TO DO »
Every line of the data is to be retyped exactly.

TASK DATA »
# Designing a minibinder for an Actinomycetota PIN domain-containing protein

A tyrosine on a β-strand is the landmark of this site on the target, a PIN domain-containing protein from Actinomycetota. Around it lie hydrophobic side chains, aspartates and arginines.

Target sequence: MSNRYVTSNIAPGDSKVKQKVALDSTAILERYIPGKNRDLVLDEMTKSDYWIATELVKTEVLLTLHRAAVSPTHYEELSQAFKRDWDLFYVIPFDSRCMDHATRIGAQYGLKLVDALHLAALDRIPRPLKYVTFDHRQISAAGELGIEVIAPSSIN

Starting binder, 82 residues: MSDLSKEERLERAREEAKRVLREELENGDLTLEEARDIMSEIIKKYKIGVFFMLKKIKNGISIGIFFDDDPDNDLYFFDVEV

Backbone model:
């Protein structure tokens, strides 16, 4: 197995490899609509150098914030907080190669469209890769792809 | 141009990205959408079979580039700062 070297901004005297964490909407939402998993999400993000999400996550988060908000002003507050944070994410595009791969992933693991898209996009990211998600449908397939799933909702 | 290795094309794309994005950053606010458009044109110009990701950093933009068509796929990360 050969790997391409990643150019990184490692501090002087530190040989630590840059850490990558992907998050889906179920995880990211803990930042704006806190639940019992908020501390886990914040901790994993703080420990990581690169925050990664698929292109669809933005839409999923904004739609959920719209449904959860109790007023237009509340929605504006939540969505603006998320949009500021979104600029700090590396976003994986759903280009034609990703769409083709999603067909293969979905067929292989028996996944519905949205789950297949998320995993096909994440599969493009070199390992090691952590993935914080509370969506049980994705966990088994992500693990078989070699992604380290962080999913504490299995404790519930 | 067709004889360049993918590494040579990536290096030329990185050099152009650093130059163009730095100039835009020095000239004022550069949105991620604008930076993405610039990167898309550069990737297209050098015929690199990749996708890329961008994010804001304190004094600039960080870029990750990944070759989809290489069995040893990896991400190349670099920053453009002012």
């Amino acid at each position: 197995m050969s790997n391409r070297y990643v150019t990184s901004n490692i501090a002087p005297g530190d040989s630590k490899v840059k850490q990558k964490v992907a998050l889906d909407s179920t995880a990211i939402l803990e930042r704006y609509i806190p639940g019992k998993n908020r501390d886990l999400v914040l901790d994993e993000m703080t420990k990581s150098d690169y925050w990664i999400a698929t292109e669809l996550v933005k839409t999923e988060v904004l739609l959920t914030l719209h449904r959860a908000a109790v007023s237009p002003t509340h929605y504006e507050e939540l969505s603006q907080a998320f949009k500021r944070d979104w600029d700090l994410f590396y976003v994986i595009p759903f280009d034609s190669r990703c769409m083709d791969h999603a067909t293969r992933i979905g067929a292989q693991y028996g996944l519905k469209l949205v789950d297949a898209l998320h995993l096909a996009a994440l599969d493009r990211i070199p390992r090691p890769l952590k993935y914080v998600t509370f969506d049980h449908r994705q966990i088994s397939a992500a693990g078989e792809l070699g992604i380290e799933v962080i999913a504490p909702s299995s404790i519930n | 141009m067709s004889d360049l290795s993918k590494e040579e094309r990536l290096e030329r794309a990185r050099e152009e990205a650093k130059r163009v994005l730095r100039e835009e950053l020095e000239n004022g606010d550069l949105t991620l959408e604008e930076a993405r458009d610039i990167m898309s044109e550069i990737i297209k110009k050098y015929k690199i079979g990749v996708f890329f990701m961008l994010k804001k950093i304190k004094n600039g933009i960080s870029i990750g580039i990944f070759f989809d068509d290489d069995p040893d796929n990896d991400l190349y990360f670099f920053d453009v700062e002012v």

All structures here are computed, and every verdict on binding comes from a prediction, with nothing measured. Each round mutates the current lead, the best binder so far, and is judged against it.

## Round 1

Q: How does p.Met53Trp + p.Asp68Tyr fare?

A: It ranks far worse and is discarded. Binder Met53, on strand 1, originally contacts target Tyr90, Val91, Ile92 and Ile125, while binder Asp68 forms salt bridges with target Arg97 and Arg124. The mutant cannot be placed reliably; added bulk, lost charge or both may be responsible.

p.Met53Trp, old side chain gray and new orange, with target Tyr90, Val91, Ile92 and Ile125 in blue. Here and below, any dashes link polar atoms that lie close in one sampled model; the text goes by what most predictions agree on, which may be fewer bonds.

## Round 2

ANSWER TO THIS EXERCISE »
# Designing a minibinder for an Actinomycetota PIN domain-containing protein

A tyrosine on a β-strand is the landmark of this site on the target, a PIN domain-containing protein from Actinomycetota. Around it lie hydrophobic side chains, aspartates and arginines.

Target sequence: MSNRYVTSNIAPGDSKVKQKVALDSTAILERYIPGKNRDLVLDEMTKSDYWIATELVKTEVLLTLHRAAVSPTHYEELSQAFKRDWDLFYVIPFDSRCMDHATRIGAQYGLKLVDALHLAALDRIPRPLKYVTFDHRQISAAGELGIEVIAPSSIN

Starting binder, 82 residues: MSDLSKEERLERAREEAKRVLREELENGDLTLEEARDIMSEIIKKYKIGVFFMLKKIKNGISIGIFFDDDPDNDLYFFDVEV

Backbone model:
């Protein structure tokens, strides 16, 4: 197995490899609509150098914030907080190669469209890769792809 | 141009990205959408079979580039700062 070297901004005297964490909407939402998993999400993000999400996550988060908000002003507050944070994410595009791969992933693991898209996009990211998600449908397939799933909702 | 290795094309794309994005950053606010458009044109110009990701950093933009068509796929990360 050969790997391409990643150019990184490692501090002087530190040989630590840059850490990558992907998050889906179920995880990211803990930042704006806190639940019992908020501390886990914040901790994993703080420990990581690169925050990664698929292109669809933005839409999923904004739609959920719209449904959860109790007023237009509340929605504006939540969505603006998320949009500021979104600029700090590396976003994986759903280009034609990703769409083709999603067909293969979905067929292989028996996944519905949205789950297949998320995993096909994440599969493009070199390992090691952590993935914080509370969506049980994705966990088994992500693990078989070699992604380290962080999913504490299995404790519930 | 067709004889360049993918590494040579990536290096030329990185050099152009650093130059163009730095100039835009020095000239004022550069949105991620604008930076993405610039990167898309550069990737297209050098015929690199990749996708890329961008994010804001304190004094600039960080870029990750990944070759989809290489069995040893990896991400190349670099920053453009002012």
């Amino acid at each position: 197995m050969s790997n391409r070297y990643v150019t990184s901004n490692i501090a002087p005297g530190d040989s630590k490899v840059k850490q990558k964490v992907a998050l889906d909407s179920t995880a990211i939402l803990e930042r704006y609509i806190p639940g019992k998993n908020r501390d886990l999400v914040l901790d994993e993000m703080t420990k990581s150098d690169y925050w990664i999400a698929t292109e669809l996550v933005k839409t999923e988060v904004l739609l959920t914030l719209h449904r959860a908000a109790v007023s237009p002003t509340h929605y504006e507050e939540l969505s603006q907080a998320f949009k500021r944070d979104w600029d700090l994410f590396y976003v994986i595009p759903f280009d034609s190669r990703c769409m083709d791969h999603a067909t293969r992933i979905g067929a292989q693991y028996g996944l519905k469209l949205v789950d297949a898209l998320h995993l096909a996009a994440l599969d493009r990211i070199p390992r090691p890769l952590k993935y914080v998600t509370f969506d049980h449908r994705q966990i088994s397939a992500a693990g078989e792809l070699g992604i380290e799933v962080i999913a504490p909702s299995s404790i519930n | 141009m067709s004889d360049l290795s993918k590494e040579e094309r990536l290096e030329r794309a990185r050099e152009e990205a650093k130059r163009v994005l730095r100039e835009e950053l020095e000239n004022g606010d550069l949105t991620l959408e604008e930076a993405r458009d610039i990167m898309s044109e550069i990737i297209k110009k050098y015929k690199i079979g990749v996708f890329f990701m961008l994010k804001k950093i304190k004094n600039g933009i960080s870029i990750g580039i990944f070759f989809d068509d290489d069995p040893d796929n990896d991400l190349y990360f670099f920053d453009v700062e002012v």

All structures here are computed, and every verdict on binding comes from a prediction, with nothing measured. Each round mutates the current lead, the best binder so far, and is judged against it.

## Round 1

Q: How does p.Met53Trp + p.Asp68Tyr fare?

A: It ranks far worse and is discarded. Binder Met53, on strand 1, originally contacts target Tyr90, Val91, Ile92 and Ile125, while binder Asp68 forms salt bridges with target Arg97 and Arg124. The mutant cannot be placed reliably; added bulk, lost charge or both may be responsible.

p.Met53Trp, old side chain gray and new orange, with target Tyr90, Val91, Ile92 and Ile125 in blue. Here and below, any dashes link polar atoms that lie close in one sampled model; the text goes by what most predictions agree on, which may be fewer bonds.

## Round 2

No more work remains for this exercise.